A chi scrive bei racconti dovrebbe essere dato un contributo economico, nessuno escluso: professionisti, principianti e appassionati amatoriali.

Chi scrive racconti, e forse Charles lo sapeva, ha una grande responsabilità: quella di avere poche parole e righe a disposizione per raggiungere lo stesso obiettivo che i grandi romanzieri ottengono con un libro intero, forse una saga: un sospiro di serenità.

E mica si dice merda, nè?

24 luglio 2016

Stamattina pioveva e mi son detta "auguri".

Su date sudate
piegate falangi
s'imprimono inermi;
lo smalto scheggiato
- un rosso corallo,
ricordo del bello,
entusiasta
motivo per cui
questo account ho voluto
creare -.

Ma il tempo
è una goccia
che cade
e cadendo
solleva zampilli
e polvere e i grani
s'infilano subdoli
- orpelli ancestrali -
negli occhi,
nei denti,
nei pori sudati.

Su dati mi prostro,
mi arrendo,
mi ignoro. 
Su dati intasati
prometto che mai
patirò del ritardo
quel triste supplizio
che annega la voglia
- mai più -:
l'iperfoga.


3 luglio 2016

Io speriamo che me ne vado.

Ecco. C'è questo aspetto del mio lavoro che riguarda l'equilibrio.
Quello che nella vita, fisicamente intendo, mi manca proprio. Sono in grado di sbilanciarmi stando su due piedi e in Pianura Padana, roba da cadere sbattendo il sedere senza manco accorgermi di come sono arrivata a baciare l'asfalto.
Eppure, appunto, il mio lavoro mi costringe ad una sorta di equilibrio pacato, quello che asseconda la corrente e si lascia lambire stando a vedere dove i flutti porteranno i detriti. È un meccanismo di salvaguardia importantissimo, perchè se mi permettessi uno sbandamento, il naufragio sarebbe all'ordine del giorno.

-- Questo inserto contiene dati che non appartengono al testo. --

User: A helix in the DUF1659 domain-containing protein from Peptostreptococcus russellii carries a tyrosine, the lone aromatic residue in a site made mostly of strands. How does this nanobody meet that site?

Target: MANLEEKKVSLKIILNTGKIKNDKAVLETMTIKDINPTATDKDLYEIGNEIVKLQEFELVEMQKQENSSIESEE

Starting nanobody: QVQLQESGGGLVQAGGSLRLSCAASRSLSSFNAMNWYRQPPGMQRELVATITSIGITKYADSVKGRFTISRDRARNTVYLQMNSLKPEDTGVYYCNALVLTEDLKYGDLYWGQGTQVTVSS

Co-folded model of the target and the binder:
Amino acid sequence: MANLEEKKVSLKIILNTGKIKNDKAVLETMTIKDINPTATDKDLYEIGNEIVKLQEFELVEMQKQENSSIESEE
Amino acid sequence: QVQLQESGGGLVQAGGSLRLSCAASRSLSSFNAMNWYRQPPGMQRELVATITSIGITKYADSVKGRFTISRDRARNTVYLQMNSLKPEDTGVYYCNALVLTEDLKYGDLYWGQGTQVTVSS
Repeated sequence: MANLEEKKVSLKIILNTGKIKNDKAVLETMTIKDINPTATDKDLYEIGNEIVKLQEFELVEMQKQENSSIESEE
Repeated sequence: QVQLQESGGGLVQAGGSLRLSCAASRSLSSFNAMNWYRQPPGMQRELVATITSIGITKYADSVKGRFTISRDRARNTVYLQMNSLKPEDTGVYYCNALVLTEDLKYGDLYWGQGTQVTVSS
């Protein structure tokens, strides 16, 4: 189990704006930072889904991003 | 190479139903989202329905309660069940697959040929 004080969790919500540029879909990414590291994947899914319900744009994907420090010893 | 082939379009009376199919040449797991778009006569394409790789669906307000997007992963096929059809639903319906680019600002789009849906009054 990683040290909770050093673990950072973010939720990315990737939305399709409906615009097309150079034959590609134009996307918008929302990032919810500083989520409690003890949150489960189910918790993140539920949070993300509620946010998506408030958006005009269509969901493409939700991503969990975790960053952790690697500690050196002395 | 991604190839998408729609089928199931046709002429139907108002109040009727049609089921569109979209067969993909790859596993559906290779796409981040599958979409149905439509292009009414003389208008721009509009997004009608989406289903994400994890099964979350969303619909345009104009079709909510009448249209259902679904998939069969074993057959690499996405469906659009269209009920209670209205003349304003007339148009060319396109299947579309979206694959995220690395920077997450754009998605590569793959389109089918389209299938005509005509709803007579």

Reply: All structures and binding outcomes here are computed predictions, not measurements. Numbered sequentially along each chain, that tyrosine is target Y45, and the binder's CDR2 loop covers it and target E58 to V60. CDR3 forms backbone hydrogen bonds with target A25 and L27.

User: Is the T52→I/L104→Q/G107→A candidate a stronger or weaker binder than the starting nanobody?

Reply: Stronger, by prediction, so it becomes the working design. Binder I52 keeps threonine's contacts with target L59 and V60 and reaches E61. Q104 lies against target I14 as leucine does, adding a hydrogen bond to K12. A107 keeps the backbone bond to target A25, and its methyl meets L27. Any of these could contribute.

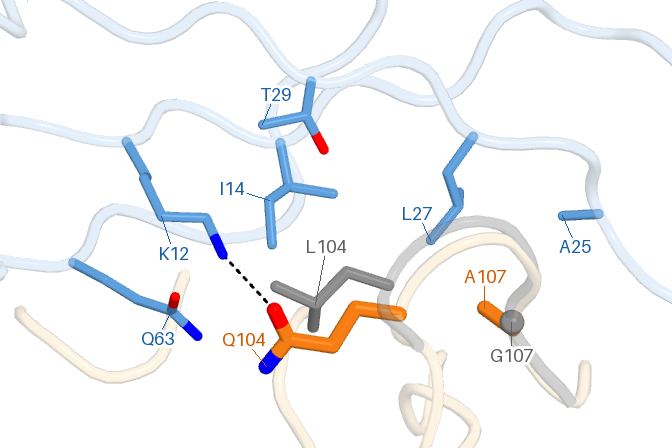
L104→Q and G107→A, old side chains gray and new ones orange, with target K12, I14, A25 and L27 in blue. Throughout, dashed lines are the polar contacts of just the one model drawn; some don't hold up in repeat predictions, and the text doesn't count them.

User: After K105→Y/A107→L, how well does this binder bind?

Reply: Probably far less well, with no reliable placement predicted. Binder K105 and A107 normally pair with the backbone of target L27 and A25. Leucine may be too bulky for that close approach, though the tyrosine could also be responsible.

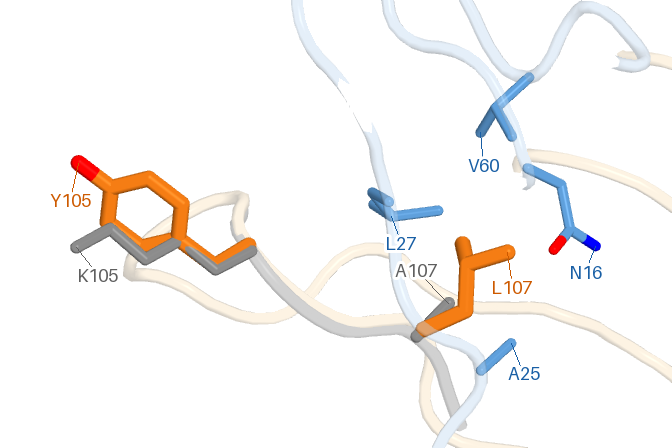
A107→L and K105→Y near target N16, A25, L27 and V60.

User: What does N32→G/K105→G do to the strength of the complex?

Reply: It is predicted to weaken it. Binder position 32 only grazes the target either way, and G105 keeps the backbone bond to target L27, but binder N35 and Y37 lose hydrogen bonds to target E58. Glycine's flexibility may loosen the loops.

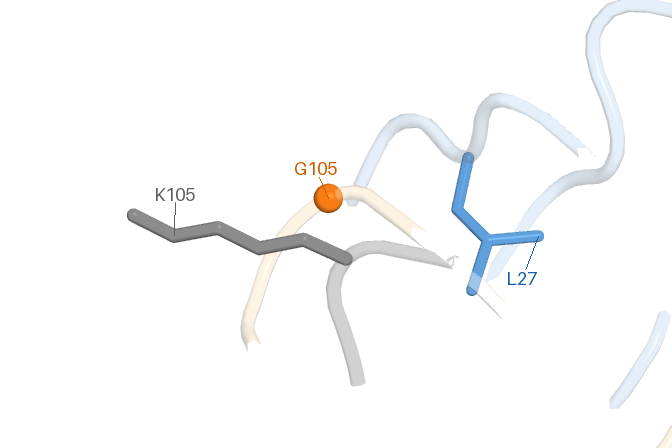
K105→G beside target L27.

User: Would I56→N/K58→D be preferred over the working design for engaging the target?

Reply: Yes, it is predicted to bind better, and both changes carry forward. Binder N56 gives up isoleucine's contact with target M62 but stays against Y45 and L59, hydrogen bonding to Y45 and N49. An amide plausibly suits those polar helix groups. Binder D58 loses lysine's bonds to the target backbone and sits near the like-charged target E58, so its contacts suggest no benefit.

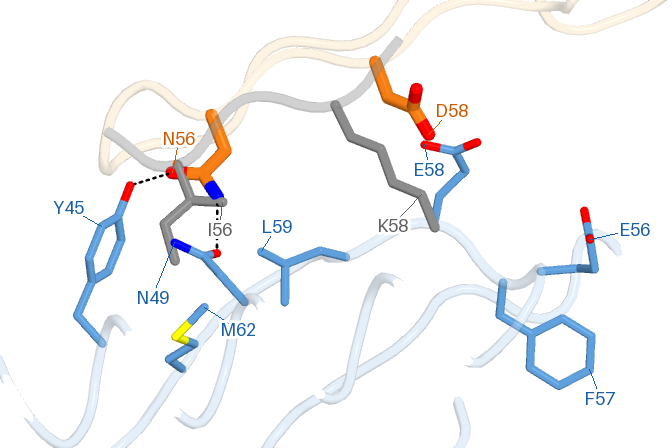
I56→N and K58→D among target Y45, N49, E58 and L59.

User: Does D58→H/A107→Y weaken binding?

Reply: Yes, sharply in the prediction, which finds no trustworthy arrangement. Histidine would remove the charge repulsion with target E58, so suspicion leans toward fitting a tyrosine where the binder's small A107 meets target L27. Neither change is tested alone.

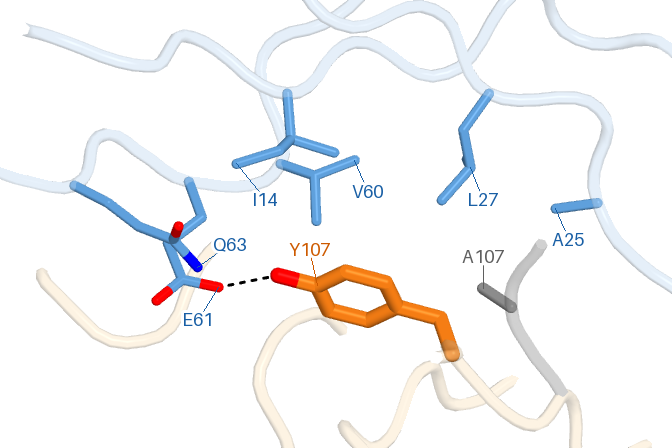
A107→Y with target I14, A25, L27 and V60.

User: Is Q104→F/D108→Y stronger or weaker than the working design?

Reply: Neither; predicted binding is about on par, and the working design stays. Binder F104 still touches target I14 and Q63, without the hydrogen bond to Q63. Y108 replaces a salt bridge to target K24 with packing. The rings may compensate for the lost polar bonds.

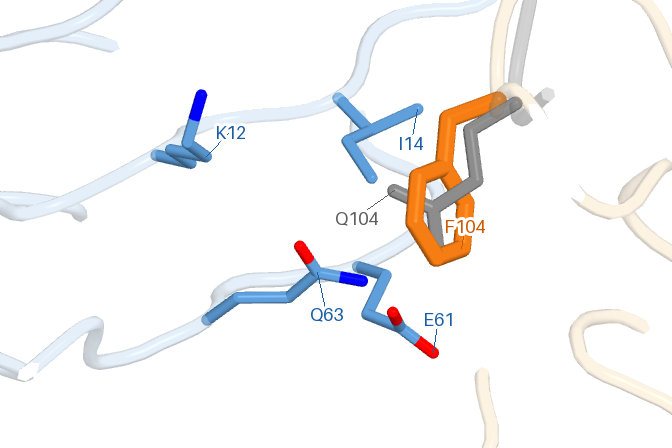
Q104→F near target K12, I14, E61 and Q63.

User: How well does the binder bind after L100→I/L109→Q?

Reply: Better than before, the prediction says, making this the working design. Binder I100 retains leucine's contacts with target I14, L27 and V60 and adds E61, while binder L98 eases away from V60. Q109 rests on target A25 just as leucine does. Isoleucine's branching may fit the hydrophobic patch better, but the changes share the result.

Avere a che fare con le persone, soprattutto quelle in difficoltà, è infatti un gioco sospeso su un filo a mezz'aria, dove l'instabilità è imprevedibile poichè i funamboli sono almeno due. A volte, parlando io necessariamente di bambini, anche tre o quattro. E mica è facile capire quale piroetta abbiano in mente. Sotto al filo, poi, non c'è la rete su cui cadere in caso di errore, no. C'è il vuoto.

E, accanto a questo equilibrio necessario, c'è l'importanza delle parole. Beh, sì, questa è deformazione professionale. È inevitabile.
Oltre ai funamboli, anche le parole hanno infatti il potere di far dondolare il filo, addirittura in maniera pericolosa. Una parola sbagliata può tranciare la fune di netto, sfilacciarla irreparabilmente o farla sussultare in un improvviso guizzo. Tutto sta nell'attutire l'impatto, sia quello delle nostre azioni sull'intero sistema, sia quello degli agiti altrui sul nostro stato. 

E, come sempre, mi rendo conto che ciò che risulta fattibile nella mia professione, non lo è praticamente mai nella mia vita. Parlavo di una barchetta nel mare in tempesta, tempo fa. È ancora là, quella barchetta, in mezzo alle onde. 
Si è arricchita di nuove vele, di un vasto equipaggio, forse persino di un possente albero maestro. Ecco, l'imbarcazione sembra rimanere però sprovvista di qualcosa di fondamentale: le scialuppe di salvataggio.
Da lì non si può scappare, va affrontato tutto stando in piedi sul pontile, lacerandosi le mani a furia di tendere le funi, mentre l'acqua salata butta schizzi che bruciano i palmi. E forse è giusto così: non fuggire, ma affrontare gli ostacoli a testa alta, anche quando si vorrebbe avere un mucchio di sabbia nel quale nascondere la testa fino al collo.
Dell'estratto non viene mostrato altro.